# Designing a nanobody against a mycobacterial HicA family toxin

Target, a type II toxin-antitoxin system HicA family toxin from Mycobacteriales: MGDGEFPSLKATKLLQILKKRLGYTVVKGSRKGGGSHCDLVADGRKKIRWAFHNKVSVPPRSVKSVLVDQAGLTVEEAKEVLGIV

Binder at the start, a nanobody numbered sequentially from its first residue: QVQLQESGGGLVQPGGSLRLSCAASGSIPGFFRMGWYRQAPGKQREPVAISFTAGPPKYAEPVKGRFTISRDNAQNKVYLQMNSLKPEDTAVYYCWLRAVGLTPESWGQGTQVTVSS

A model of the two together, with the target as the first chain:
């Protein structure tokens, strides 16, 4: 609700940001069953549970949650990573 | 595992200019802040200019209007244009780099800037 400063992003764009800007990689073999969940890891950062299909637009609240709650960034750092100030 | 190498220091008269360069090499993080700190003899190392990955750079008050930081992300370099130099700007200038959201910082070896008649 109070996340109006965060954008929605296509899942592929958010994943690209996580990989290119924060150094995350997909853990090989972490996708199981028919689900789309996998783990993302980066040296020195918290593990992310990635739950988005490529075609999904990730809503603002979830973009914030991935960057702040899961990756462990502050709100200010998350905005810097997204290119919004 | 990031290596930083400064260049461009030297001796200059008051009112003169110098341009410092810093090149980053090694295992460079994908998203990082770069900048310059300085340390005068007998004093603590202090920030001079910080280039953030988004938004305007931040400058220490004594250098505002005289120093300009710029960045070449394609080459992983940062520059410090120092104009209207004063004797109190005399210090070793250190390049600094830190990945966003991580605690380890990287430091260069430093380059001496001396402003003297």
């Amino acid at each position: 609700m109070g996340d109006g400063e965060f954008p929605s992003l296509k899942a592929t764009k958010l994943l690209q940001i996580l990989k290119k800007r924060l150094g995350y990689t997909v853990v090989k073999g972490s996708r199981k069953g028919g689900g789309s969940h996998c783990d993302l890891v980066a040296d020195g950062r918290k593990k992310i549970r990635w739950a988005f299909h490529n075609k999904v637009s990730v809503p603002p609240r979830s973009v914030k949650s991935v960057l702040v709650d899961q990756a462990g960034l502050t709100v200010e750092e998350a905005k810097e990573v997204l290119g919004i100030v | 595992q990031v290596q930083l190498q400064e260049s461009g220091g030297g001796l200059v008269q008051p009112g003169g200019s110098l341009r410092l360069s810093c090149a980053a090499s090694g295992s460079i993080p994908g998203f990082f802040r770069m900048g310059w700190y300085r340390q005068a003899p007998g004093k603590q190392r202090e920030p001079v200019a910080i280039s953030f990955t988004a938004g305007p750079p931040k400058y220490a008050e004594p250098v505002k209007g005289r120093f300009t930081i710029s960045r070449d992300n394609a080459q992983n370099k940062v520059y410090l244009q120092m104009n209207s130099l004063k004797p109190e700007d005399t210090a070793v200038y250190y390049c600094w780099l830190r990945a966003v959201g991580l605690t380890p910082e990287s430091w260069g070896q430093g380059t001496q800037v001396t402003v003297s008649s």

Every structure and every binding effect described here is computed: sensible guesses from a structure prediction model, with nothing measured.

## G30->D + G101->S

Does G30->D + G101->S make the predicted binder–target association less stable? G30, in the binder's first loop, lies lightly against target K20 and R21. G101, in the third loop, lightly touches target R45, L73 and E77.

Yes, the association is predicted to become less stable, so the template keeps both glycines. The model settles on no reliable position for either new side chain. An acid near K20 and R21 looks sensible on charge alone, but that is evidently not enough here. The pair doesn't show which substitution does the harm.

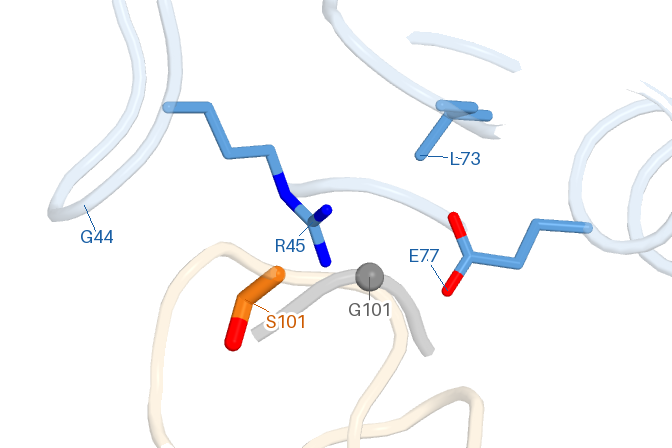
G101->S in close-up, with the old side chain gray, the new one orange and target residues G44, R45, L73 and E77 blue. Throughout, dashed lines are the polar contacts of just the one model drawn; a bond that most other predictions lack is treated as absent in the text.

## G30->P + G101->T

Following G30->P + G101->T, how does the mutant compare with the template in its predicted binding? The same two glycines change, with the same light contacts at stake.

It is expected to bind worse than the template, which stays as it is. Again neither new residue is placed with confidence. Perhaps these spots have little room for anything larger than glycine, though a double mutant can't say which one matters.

:::

Copy the stretch of the records above that runs from the line with "acid at each" through the line with "## G30->D + G101->S". Both end lines belong in the copy, and nothing else does.

């Amino acid at each position: 609700m109070g996340d109006g400063e965060f954008p929605s992003l296509k899942a592929t764009k958010l994943l690209q940001i996580l990989k290119k800007r924060l150094g995350y990689t997909v853990v090989k073999g972490s996708r199981k069953g028919g689900g789309s969940h996998c783990d993302l890891v980066a040296d020195g950062r918290k593990k992310i549970r990635w739950a988005f299909h490529n075609k999904v637009s990730v809503p603002p609240r979830s973009v914030k949650s991935v960057l702040v709650d899961q990756a462990g960034l502050t709100v200010e750092e998350a905005k810097e990573v997204l290119g919004i100030v | 595992q990031v290596q930083l190498q400064e260049s461009g220091g030297g001796l200059v008269q008051p009112g003169g200019s110098l341009r410092l360069s810093c090149a980053a090499s090694g295992s460079i993080p994908g998203f990082f802040r770069m900048g310059w700190y300085r340390q005068a003899p007998g004093k603590q190392r202090e920030p001079v200019a910080i280039s953030f990955t988004a938004g305007p750079p931040k400058y220490a008050e004594p250098v505002k209007g005289r120093f300009t930081i710029s960045r070449d992300n394609a080459q992983n370099k940062v520059y410090l244009q120092m104009n209207s130099l004063k004797p109190e700007d005399t210090a070793v200038y250190y390049c600094w780099l830190r990945a966003v959201g991580l605690t380890p910082e990287s430091w260069g070896q430093g380059t001496q800037v001396t402003v003297s008649s």

Every structure and every binding effect described here is computed: sensible guesses from a structure prediction model, with nothing measured.

## G30->D + G101->S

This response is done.